Consider Brooks’ most recent entry, an effort to parse the conundrum of how we should regard the complex legal maze of our tax system, with all of its multitudinous preferences, incentives, escape hatches and loopholes. The column was inspired, of course, by news that Donald Trump had taken a $915 million loss on his income taxes in 1995, with the likelihood that he carried it forward to shelter nearly a billion bucks of future income.
That’s a big loss and a very big tax shelter. And it was entirely predictable that the elite left, intent on thwarting this nettlesome threat to the next Clinton presidency, would seek to extract every ounce of outrage that could be squeezed from the body politic over the spectacle of rich people behaving like rich people, even if within legal limits.

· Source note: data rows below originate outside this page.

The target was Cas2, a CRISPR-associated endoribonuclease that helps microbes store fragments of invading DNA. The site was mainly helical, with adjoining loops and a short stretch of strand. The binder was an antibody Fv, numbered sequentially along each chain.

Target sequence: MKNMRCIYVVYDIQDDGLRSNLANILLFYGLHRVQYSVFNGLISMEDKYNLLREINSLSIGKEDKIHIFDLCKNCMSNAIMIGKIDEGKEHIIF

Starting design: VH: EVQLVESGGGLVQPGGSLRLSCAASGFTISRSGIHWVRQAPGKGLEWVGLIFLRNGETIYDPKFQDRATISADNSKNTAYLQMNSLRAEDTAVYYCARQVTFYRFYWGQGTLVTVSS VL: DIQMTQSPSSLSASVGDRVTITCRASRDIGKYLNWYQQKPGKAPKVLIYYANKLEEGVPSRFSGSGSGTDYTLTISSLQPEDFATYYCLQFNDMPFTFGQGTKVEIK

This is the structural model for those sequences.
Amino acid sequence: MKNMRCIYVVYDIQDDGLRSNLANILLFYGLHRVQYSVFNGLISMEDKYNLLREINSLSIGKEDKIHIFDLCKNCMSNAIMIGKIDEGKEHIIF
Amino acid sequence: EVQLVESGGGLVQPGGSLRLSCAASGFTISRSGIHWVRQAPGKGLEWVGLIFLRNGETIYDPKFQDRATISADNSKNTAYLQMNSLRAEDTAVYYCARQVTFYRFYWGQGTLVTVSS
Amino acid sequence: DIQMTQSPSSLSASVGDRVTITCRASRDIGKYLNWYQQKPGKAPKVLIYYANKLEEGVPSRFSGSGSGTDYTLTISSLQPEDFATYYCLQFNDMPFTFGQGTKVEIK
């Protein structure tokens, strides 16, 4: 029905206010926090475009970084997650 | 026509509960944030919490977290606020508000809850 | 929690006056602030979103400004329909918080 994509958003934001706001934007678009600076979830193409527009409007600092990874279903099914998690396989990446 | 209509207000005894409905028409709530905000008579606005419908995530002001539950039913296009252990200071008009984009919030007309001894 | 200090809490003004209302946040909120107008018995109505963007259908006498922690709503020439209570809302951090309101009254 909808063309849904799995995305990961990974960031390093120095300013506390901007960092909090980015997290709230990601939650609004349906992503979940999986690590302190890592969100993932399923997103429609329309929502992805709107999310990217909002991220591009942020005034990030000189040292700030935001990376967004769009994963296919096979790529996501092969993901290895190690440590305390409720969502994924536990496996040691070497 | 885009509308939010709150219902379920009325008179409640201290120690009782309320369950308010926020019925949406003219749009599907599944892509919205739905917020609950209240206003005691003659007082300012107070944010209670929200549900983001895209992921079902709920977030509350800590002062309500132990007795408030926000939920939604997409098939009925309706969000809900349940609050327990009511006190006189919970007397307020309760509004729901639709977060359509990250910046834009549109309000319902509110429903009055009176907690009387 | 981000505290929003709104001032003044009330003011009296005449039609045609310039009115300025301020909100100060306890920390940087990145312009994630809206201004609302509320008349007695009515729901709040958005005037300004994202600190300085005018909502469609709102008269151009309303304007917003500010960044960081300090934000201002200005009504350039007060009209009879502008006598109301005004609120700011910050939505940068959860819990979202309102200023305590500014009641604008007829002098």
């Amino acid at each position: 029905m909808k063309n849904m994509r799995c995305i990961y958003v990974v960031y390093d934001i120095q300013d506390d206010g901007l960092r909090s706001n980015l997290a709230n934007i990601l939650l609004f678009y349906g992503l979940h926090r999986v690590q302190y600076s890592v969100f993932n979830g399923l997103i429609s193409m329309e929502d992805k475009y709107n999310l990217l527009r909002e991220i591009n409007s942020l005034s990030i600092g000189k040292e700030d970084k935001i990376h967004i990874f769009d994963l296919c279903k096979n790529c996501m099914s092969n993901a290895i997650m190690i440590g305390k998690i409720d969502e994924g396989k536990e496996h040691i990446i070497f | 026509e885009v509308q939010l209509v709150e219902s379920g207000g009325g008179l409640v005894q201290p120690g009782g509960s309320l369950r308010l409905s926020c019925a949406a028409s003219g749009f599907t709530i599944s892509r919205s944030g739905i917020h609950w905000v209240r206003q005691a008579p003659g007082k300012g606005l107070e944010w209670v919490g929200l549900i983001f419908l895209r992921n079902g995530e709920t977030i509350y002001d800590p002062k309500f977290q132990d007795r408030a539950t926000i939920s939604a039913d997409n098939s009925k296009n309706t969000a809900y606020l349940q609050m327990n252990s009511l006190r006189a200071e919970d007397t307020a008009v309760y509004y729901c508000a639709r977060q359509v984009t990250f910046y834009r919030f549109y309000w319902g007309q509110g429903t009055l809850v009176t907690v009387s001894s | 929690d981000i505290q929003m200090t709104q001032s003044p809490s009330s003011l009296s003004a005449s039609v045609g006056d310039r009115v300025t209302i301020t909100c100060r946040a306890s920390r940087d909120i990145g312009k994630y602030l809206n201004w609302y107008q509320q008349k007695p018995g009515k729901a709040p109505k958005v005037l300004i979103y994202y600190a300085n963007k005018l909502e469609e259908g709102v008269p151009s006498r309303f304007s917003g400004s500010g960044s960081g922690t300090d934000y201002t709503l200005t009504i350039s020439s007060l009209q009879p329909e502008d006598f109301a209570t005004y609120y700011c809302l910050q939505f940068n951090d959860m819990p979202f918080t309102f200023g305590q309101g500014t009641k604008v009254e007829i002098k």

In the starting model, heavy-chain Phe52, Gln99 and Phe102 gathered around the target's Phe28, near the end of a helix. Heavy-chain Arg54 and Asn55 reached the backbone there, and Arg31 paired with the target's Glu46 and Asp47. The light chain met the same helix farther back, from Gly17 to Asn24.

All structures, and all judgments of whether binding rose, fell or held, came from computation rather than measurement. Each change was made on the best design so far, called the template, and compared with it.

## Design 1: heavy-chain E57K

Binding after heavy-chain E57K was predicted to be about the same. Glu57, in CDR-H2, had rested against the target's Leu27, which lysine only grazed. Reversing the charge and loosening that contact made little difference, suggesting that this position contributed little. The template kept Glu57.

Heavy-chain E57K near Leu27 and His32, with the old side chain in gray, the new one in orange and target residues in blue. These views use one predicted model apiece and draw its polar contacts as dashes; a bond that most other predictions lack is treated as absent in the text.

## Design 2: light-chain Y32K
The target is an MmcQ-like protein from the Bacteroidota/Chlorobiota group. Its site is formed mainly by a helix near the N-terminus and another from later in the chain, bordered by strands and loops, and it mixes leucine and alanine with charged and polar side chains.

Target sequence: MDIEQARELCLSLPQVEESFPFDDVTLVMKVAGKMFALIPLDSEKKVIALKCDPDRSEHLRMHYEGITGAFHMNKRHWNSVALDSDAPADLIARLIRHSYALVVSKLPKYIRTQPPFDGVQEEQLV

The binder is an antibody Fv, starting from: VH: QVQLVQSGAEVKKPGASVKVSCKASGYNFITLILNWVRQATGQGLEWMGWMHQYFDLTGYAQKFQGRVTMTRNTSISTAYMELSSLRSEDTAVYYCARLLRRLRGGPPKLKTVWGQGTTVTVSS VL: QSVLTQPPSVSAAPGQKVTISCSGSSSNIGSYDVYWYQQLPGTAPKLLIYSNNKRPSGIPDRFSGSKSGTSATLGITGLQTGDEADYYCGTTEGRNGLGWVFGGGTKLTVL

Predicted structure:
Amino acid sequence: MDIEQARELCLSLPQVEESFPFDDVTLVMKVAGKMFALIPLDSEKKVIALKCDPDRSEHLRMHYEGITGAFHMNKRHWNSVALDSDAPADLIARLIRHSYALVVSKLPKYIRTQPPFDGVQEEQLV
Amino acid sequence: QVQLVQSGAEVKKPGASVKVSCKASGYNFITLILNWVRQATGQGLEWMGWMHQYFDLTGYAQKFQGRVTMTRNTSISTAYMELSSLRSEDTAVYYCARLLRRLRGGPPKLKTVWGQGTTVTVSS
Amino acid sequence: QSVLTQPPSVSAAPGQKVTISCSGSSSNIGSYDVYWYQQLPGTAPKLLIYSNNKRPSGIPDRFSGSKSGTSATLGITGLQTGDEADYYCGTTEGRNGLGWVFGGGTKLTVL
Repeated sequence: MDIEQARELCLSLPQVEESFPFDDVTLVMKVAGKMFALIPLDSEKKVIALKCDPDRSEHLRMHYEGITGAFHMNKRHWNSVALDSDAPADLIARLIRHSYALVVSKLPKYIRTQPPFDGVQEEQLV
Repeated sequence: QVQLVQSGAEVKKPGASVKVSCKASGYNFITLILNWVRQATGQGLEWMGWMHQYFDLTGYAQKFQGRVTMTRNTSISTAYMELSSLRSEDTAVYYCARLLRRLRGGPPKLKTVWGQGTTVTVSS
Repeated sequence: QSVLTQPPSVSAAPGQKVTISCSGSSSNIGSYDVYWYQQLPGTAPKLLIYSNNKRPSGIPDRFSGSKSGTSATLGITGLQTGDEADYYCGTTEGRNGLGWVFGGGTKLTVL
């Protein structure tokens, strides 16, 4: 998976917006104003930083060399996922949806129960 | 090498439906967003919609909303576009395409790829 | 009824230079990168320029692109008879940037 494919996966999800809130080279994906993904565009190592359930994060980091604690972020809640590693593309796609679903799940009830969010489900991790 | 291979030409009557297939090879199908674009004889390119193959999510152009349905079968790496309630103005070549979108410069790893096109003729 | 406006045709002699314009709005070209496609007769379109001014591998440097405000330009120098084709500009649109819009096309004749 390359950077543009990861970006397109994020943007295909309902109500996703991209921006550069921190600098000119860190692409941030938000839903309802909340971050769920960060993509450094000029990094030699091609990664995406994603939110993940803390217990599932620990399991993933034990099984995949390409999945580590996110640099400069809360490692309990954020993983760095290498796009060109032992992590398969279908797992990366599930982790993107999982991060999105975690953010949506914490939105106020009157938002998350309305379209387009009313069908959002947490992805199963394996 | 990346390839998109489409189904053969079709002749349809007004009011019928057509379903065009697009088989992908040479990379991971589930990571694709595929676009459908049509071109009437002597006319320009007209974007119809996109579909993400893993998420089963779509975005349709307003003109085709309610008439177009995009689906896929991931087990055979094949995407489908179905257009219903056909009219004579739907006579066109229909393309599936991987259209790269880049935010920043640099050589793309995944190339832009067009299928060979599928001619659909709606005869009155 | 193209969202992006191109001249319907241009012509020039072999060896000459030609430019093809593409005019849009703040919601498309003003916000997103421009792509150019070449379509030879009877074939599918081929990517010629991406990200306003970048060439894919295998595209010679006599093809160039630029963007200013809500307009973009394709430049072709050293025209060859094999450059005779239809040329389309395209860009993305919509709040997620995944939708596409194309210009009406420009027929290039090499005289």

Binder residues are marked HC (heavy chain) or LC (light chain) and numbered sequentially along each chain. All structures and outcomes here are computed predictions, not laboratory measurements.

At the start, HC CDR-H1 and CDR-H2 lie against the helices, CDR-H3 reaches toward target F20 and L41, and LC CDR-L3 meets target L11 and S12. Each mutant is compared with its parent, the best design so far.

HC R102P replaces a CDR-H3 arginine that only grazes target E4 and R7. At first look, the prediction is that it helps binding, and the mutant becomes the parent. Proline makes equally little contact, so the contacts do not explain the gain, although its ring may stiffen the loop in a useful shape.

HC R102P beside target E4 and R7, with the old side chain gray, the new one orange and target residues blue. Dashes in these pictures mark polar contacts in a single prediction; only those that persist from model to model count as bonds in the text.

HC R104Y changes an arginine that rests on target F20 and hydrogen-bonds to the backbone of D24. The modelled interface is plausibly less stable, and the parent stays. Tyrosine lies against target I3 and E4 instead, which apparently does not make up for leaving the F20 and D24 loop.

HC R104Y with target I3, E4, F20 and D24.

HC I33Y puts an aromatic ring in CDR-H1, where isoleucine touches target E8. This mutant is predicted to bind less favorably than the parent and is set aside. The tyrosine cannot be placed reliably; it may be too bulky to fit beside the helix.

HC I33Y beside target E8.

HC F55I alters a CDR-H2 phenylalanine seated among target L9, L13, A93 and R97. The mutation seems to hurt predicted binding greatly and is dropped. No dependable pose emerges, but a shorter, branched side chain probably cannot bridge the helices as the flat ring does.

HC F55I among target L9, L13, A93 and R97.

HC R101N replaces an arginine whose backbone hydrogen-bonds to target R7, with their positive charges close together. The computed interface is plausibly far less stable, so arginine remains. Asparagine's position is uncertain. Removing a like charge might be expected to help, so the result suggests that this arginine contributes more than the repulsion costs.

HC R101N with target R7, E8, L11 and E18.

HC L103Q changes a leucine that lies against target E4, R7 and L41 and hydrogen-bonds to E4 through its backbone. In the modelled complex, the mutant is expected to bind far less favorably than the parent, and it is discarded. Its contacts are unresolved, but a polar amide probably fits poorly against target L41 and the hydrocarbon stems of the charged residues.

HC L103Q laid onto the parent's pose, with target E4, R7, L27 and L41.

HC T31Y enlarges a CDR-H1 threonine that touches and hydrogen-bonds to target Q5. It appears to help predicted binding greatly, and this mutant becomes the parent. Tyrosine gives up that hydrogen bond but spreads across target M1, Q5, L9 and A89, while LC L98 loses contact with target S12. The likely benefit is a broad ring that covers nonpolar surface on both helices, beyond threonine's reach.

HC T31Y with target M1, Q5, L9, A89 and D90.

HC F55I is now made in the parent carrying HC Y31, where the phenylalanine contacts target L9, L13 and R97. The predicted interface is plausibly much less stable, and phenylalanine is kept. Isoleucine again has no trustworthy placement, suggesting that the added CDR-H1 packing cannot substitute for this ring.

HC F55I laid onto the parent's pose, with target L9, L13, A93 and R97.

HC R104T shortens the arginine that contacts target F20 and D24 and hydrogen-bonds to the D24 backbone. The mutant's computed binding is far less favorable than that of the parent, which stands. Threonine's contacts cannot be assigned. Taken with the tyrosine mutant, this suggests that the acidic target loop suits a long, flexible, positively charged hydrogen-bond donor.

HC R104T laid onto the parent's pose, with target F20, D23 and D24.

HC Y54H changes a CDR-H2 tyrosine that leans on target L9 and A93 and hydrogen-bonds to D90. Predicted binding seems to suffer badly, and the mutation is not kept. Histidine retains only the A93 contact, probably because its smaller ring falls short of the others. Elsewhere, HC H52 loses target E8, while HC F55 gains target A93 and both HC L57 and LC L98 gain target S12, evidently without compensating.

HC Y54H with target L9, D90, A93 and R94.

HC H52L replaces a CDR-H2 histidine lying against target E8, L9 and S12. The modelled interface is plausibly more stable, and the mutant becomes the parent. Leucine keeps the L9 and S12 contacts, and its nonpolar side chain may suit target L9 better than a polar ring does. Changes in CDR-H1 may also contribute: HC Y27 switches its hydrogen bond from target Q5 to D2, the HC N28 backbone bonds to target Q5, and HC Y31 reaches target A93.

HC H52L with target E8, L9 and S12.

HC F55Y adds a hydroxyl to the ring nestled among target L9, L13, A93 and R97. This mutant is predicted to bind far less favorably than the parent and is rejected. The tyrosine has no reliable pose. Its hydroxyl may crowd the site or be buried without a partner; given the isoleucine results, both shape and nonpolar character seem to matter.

All part of the game. But Brooks isn’t interested in the game. He’s too busy searching sanctimoniously for goodness in politics, for just the right way of defining sanitized civic behavior in what he so sincerely wants to be a “healthy nation.”
And so he comes up with the choice facing us all in our national quest for civic virtue. And here it is: You can be a taxpayer or you can be a citizen. Of course, for those content to be mere taxpayers, that’s “perfectly fine,” says Brooks, even for Donald Trump when he leverages legal tax preferences to avoid taxes on a huge scale. After all, that’s no different, except in degree, from the rest of us taking the home-mortgage deduction. Thus, says the columnist, “There is no wrong here.”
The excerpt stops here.